Task description: Go to the line with "A37K and R40A laid" in the records below, then output it and each following line exactly, up to and including the line with "## 4. E61H and V62Y". Skip pictures and add nothing.

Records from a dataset
=====

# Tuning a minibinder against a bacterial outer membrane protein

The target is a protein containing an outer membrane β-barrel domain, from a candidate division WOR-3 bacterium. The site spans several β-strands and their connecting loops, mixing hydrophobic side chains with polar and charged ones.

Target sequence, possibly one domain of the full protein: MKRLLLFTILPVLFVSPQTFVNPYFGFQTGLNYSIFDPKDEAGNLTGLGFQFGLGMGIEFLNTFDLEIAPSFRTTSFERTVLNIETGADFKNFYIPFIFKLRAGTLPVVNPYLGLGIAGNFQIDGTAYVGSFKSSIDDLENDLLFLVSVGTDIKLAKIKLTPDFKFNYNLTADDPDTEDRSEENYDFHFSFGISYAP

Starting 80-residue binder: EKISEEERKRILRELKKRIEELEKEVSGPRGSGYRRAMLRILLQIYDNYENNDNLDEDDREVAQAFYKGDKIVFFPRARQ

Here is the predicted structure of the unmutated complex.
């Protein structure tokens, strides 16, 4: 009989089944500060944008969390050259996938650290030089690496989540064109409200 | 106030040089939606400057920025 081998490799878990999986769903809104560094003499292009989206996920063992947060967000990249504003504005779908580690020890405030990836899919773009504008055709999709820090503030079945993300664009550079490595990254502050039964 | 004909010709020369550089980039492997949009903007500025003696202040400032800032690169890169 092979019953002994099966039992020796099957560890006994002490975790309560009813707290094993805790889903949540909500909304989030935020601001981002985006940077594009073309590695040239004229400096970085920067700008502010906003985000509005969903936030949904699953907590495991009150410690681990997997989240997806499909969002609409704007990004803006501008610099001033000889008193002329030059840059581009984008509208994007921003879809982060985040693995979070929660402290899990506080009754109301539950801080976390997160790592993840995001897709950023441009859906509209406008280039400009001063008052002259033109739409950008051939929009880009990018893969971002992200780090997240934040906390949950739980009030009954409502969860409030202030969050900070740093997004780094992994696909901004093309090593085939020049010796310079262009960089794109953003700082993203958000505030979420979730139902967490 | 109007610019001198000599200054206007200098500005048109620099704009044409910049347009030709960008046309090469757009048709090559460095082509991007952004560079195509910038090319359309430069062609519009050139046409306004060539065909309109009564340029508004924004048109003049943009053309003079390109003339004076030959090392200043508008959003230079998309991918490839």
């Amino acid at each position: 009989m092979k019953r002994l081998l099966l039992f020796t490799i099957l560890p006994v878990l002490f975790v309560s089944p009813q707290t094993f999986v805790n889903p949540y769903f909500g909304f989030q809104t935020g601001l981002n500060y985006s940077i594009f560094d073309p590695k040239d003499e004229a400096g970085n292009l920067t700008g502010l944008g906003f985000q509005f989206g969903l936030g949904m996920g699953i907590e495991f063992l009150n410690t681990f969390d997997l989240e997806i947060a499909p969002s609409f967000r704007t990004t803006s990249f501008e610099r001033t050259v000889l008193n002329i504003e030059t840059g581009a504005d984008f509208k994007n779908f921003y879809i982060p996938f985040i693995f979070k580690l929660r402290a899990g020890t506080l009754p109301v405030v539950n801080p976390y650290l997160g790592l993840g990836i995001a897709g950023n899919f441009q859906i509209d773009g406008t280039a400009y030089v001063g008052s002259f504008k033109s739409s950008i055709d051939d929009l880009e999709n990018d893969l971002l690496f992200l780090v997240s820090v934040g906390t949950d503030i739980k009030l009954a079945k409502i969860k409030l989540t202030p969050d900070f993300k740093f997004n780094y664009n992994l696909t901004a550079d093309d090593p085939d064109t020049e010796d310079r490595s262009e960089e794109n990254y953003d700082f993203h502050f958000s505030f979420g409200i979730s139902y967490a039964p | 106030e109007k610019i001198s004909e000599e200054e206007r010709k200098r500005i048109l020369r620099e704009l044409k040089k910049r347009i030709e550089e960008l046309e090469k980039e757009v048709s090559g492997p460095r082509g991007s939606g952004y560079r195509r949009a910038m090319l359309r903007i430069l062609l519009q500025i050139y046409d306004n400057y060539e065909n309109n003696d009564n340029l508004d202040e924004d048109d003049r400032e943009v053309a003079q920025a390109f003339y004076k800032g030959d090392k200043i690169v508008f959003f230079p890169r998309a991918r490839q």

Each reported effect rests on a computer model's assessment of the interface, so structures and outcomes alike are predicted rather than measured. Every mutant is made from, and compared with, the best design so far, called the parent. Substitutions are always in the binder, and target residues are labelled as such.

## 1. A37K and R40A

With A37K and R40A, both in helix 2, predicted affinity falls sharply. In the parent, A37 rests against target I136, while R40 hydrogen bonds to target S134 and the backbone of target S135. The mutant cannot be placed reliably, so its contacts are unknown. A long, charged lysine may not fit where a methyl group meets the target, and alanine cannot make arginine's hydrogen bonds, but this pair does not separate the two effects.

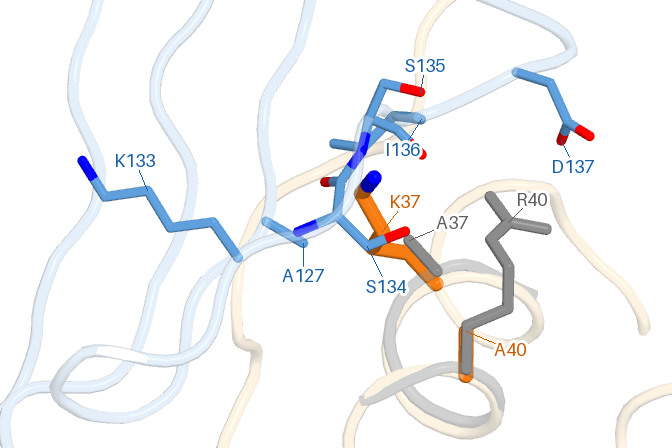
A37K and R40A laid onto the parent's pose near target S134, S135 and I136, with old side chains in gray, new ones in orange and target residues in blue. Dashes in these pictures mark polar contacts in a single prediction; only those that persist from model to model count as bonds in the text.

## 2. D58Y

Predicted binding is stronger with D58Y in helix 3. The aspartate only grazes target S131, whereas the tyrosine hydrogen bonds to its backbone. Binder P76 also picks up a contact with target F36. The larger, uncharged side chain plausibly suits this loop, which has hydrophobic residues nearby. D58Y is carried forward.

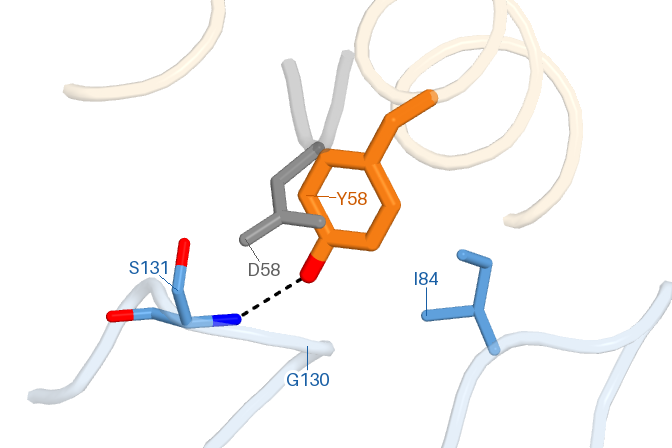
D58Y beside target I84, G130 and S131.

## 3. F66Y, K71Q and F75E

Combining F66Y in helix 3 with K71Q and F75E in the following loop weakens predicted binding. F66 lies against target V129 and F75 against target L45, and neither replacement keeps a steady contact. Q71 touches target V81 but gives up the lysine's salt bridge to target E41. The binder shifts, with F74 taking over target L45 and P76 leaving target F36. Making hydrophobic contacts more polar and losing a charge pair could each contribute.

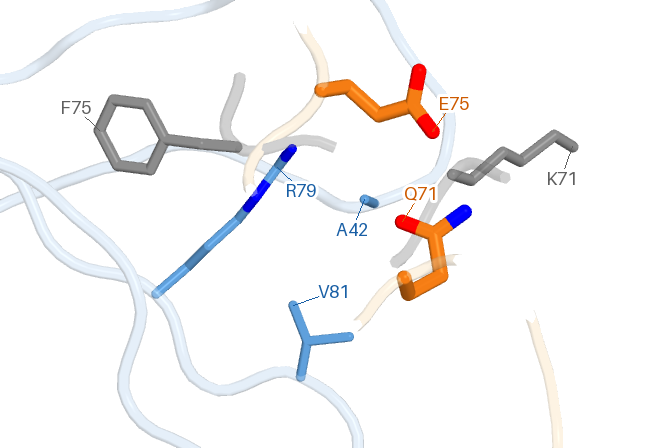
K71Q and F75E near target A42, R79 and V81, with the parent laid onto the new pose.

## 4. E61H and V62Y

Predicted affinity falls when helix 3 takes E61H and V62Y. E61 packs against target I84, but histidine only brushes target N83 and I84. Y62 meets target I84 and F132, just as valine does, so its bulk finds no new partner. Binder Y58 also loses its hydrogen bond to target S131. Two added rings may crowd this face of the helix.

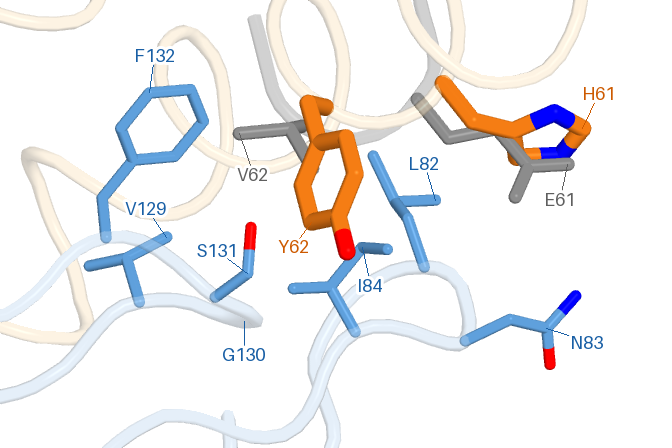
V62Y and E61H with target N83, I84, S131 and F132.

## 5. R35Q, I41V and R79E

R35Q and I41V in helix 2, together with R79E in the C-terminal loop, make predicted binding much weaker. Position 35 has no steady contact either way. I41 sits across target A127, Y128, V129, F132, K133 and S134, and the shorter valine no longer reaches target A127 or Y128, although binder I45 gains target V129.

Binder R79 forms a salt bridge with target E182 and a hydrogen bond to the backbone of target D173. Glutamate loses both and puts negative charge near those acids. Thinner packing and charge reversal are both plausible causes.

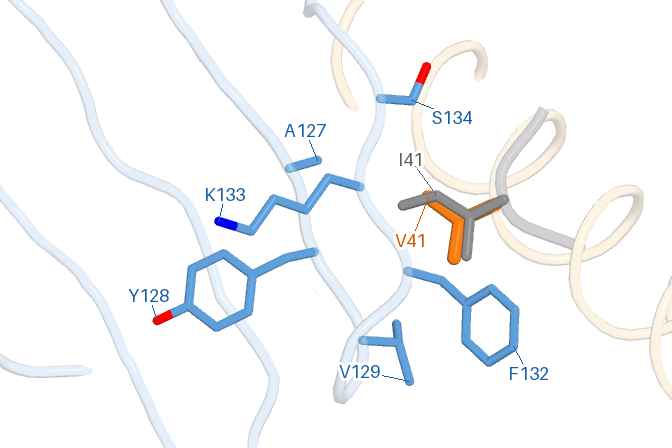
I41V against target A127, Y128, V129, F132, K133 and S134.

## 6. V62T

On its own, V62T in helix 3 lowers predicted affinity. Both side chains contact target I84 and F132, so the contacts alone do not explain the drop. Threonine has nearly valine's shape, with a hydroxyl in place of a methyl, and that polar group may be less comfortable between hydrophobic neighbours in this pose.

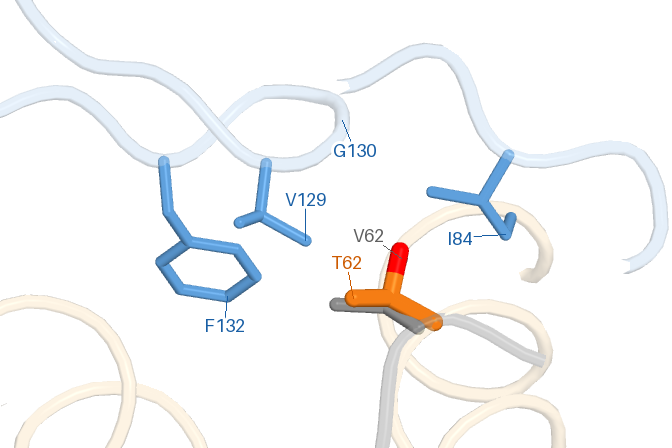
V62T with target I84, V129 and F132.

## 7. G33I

=====

Problem solution:
A37K and R40A laid onto the parent's pose near target S134, S135 and I136, with old side chains in gray, new ones in orange and target residues in blue. Dashes in these pictures mark polar contacts in a single prediction; only those that persist from model to model count as bonds in the text.

## 2. D58Y

Predicted binding is stronger with D58Y in helix 3. The aspartate only grazes target S131, whereas the tyrosine hydrogen bonds to its backbone. Binder P76 also picks up a contact with target F36. The larger, uncharged side chain plausibly suits this loop, which has hydrophobic residues nearby. D58Y is carried forward.

D58Y beside target I84, G130 and S131.

## 3. F66Y, K71Q and F75E

Combining F66Y in helix 3 with K71Q and F75E in the following loop weakens predicted binding. F66 lies against target V129 and F75 against target L45, and neither replacement keeps a steady contact. Q71 touches target V81 but gives up the lysine's salt bridge to target E41. The binder shifts, with F74 taking over target L45 and P76 leaving target F36. Making hydrophobic contacts more polar and losing a charge pair could each contribute.

K71Q and F75E near target A42, R79 and V81, with the parent laid onto the new pose.

## 4. E61H and V62Y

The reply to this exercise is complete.